##### Available data

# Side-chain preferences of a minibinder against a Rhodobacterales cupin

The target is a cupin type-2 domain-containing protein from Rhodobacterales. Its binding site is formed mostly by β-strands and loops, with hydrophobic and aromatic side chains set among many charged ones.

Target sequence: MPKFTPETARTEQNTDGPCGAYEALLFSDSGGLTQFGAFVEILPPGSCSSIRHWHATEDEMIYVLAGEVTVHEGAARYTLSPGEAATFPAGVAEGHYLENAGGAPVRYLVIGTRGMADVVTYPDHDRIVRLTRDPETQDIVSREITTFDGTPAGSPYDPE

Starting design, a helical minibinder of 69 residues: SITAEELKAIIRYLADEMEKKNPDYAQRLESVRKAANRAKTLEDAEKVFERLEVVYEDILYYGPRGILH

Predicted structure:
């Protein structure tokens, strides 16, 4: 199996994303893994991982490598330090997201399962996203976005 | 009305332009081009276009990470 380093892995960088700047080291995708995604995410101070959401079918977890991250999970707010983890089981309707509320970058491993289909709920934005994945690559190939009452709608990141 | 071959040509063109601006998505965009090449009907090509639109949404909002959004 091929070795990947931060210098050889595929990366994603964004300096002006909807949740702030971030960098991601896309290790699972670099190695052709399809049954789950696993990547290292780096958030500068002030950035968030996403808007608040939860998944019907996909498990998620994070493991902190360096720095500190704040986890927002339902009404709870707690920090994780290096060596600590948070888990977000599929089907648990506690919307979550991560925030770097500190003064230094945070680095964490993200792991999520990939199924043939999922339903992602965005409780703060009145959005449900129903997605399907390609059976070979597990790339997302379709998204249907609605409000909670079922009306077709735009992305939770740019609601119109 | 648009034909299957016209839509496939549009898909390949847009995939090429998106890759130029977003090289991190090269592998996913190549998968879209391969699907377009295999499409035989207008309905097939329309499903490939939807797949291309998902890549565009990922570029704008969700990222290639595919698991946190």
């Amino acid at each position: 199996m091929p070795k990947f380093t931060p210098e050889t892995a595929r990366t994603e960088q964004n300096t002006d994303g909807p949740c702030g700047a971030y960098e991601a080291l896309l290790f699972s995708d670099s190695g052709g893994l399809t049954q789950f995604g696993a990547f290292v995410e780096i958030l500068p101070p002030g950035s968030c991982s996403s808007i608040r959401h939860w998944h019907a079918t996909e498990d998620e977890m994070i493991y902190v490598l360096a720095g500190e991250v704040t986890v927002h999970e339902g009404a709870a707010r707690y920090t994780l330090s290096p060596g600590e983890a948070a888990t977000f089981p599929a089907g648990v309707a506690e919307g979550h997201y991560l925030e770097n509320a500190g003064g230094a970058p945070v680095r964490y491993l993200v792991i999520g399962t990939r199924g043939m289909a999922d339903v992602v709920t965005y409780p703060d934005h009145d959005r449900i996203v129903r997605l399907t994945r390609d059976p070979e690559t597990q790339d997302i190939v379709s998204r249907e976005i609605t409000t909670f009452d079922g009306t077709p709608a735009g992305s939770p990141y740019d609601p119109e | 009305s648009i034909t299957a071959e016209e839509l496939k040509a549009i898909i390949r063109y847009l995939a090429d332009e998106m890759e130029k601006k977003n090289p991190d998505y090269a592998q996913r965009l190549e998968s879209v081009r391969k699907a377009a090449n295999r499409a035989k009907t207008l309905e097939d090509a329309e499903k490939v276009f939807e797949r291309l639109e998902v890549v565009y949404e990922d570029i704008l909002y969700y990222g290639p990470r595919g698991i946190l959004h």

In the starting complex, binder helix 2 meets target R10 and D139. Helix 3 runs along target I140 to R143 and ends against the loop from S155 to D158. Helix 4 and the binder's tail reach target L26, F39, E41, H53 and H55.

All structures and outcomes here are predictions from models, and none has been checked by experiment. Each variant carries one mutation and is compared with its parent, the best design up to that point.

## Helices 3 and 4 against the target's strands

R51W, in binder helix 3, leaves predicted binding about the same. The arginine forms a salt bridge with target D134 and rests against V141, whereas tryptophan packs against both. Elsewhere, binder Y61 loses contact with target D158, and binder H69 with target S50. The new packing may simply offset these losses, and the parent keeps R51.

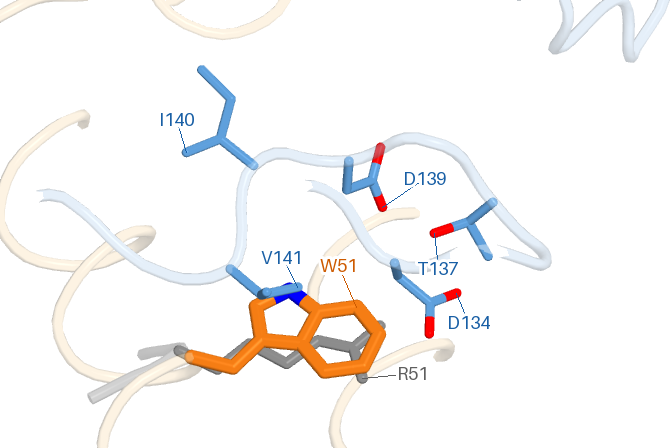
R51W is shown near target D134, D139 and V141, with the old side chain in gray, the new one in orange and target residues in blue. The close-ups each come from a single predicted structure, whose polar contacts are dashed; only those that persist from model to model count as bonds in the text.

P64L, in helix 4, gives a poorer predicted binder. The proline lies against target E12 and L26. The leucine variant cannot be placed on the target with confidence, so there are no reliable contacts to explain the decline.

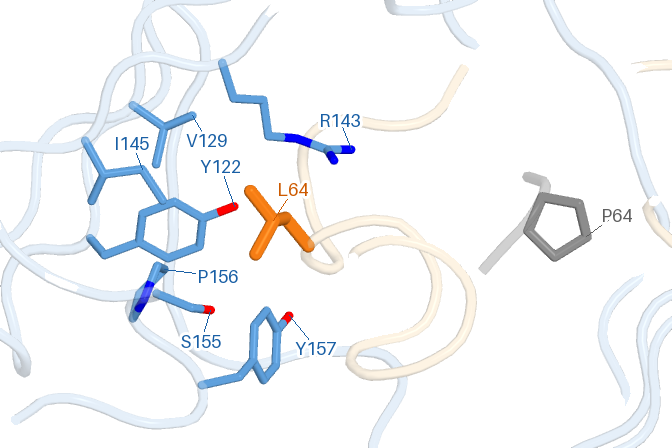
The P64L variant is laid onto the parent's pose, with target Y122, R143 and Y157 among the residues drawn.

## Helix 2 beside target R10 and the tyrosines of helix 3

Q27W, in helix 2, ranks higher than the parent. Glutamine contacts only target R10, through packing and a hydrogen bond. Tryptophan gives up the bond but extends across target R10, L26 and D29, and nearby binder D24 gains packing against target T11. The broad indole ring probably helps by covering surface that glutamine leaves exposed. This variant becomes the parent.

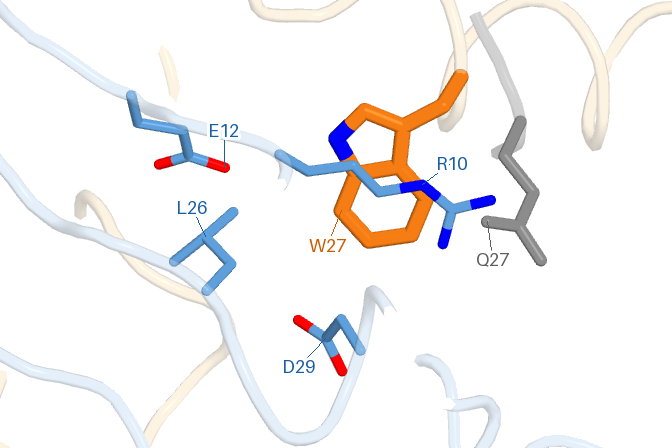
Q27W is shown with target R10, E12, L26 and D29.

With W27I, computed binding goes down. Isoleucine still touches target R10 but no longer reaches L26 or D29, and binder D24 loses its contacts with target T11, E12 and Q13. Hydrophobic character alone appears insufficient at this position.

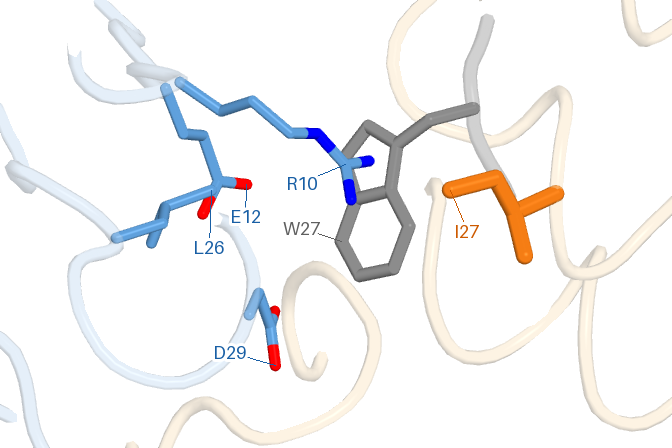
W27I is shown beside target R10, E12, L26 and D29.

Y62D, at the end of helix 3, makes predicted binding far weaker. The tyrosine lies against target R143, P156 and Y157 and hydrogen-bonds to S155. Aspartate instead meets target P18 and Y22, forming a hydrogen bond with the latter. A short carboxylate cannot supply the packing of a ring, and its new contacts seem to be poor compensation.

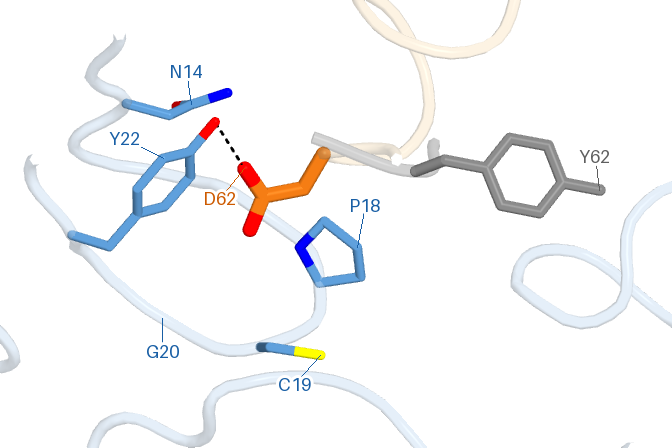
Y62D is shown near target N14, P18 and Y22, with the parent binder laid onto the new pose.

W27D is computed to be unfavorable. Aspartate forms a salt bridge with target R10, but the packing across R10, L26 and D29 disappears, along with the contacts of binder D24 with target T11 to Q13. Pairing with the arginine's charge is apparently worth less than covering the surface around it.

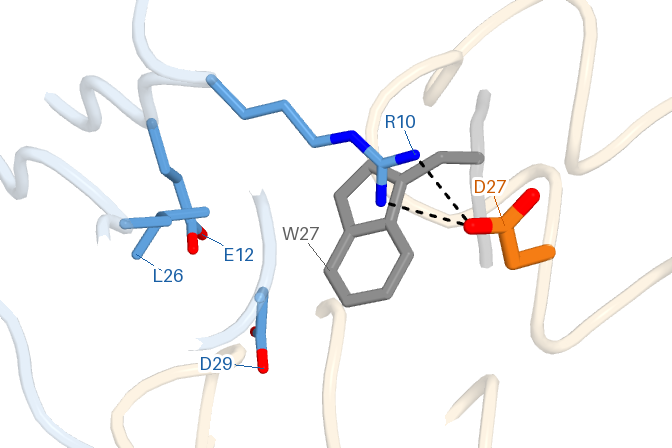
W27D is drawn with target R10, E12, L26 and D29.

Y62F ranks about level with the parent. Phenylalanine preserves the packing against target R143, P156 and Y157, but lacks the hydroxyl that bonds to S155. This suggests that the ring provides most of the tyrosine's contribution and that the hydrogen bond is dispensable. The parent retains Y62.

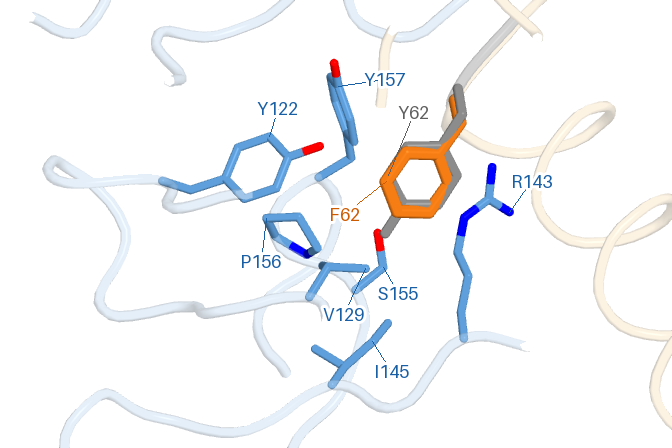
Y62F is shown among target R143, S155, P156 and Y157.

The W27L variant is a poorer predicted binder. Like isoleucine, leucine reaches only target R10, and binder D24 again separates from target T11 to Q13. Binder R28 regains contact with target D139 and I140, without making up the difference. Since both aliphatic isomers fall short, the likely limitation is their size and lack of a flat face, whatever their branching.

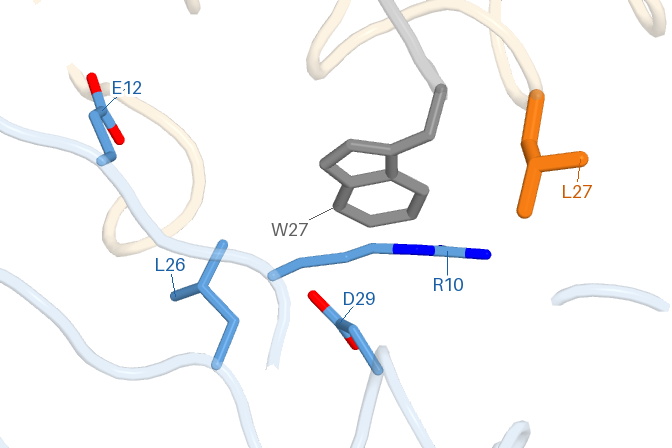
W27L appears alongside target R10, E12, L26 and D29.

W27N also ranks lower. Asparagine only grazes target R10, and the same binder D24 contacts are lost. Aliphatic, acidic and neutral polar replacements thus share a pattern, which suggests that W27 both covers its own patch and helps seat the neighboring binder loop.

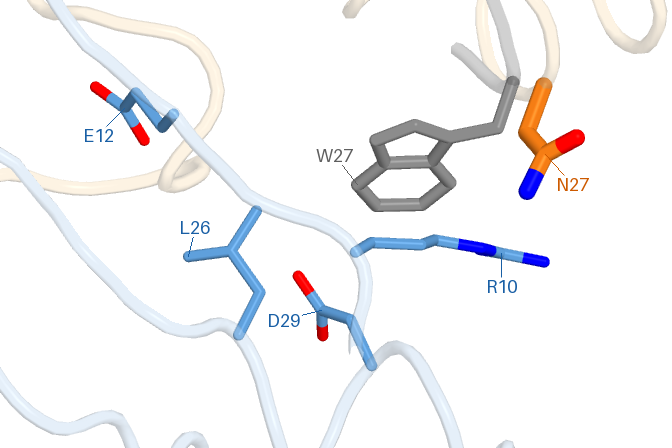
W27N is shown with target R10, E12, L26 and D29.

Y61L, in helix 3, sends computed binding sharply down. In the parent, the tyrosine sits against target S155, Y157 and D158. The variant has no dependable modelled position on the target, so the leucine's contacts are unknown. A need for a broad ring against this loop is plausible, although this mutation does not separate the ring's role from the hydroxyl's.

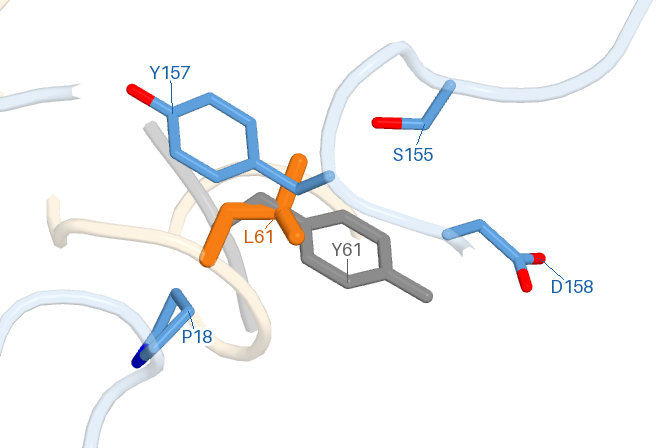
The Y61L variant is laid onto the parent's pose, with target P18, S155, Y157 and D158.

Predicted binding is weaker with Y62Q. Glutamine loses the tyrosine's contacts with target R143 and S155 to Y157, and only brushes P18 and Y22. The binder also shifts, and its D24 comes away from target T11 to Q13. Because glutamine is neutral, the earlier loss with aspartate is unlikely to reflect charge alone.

##########
##### Available data

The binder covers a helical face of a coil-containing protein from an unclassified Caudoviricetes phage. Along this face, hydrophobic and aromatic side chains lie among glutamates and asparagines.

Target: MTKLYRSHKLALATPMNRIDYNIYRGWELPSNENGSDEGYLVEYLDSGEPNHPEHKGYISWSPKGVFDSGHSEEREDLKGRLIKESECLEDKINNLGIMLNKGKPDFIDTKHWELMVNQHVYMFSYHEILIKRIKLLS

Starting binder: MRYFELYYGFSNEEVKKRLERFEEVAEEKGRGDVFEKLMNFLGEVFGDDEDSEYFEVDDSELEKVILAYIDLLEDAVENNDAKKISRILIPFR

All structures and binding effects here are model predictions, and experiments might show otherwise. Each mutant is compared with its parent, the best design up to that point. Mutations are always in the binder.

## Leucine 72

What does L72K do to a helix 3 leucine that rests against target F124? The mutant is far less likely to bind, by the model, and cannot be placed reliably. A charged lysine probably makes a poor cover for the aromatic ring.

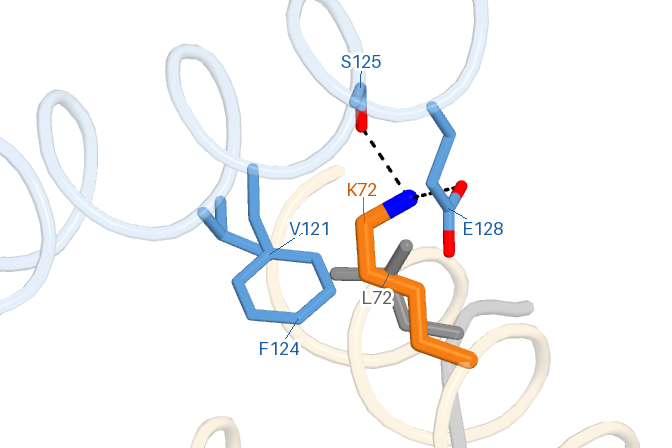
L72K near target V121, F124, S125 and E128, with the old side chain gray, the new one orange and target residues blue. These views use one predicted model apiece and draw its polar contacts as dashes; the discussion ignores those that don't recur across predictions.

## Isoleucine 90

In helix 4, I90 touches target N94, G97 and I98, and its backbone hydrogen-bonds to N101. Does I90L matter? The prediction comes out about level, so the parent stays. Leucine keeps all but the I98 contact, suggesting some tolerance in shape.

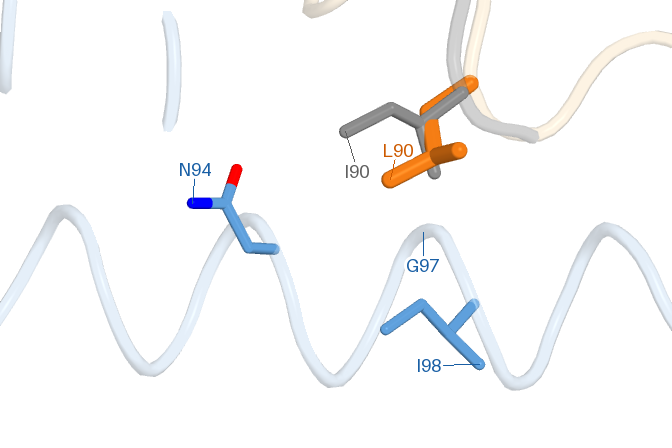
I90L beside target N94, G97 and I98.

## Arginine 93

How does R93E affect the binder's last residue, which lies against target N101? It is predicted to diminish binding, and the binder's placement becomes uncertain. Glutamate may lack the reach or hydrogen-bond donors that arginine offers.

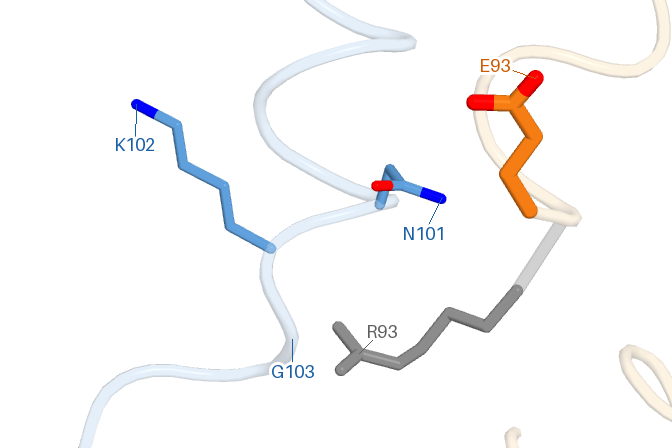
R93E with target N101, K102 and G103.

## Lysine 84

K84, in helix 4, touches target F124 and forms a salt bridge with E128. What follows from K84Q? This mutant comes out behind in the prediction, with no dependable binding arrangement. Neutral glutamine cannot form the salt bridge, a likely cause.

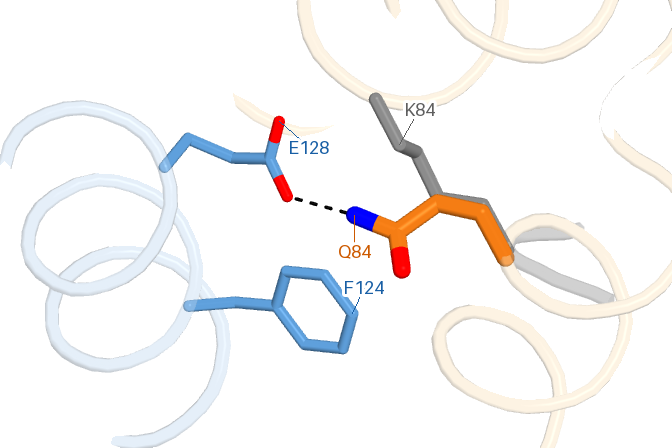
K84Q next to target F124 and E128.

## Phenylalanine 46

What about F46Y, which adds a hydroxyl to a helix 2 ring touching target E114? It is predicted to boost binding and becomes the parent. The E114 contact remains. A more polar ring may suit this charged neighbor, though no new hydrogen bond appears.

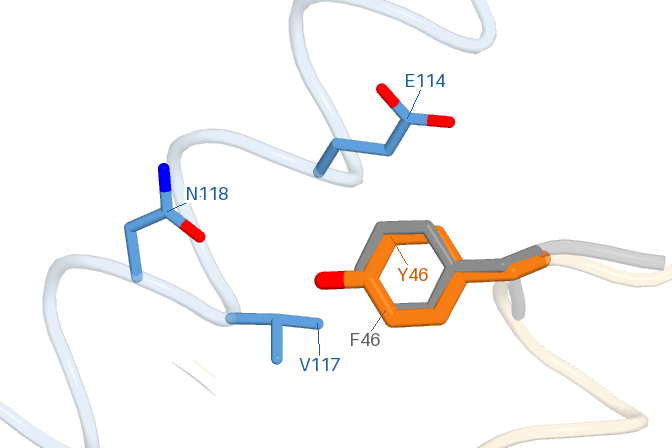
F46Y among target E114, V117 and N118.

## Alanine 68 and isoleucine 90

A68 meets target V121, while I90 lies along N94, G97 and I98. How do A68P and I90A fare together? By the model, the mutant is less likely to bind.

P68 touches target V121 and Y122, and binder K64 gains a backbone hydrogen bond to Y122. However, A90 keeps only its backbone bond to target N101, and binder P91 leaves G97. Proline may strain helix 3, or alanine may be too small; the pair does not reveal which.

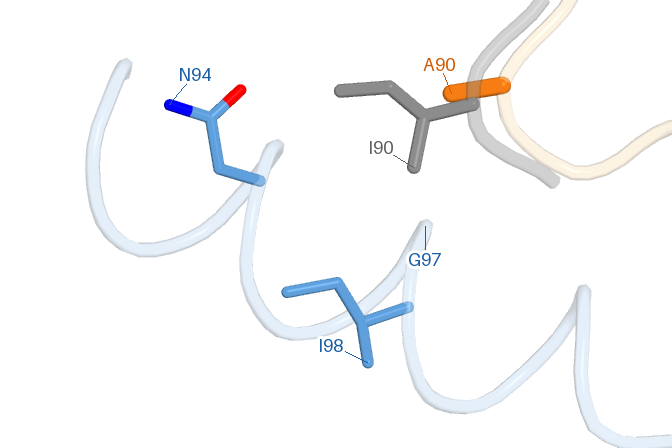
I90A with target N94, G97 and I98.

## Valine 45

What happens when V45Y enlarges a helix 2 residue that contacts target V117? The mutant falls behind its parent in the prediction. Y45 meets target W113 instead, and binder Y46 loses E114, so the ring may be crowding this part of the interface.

##########

* **The task**: Read through the entries, then copy every line where the string "gives" is found.

* **Output below**:
P64L, in helix 4, gives a poorer predicted binder. The proline lies against target E12 and L26. The leucine variant cannot be placed on the target with confidence, so there are no reliable contacts to explain the decline.
Q27W, in helix 2, ranks higher than the parent. Glutamine contacts only target R10, through packing and a hydrogen bond. Tryptophan gives up the bond but extends across target R10, L26 and D29, and nearby binder D24 gains packing against target T11. The broad indole ring probably helps by covering surface that glutamine leaves exposed. This variant becomes the parent.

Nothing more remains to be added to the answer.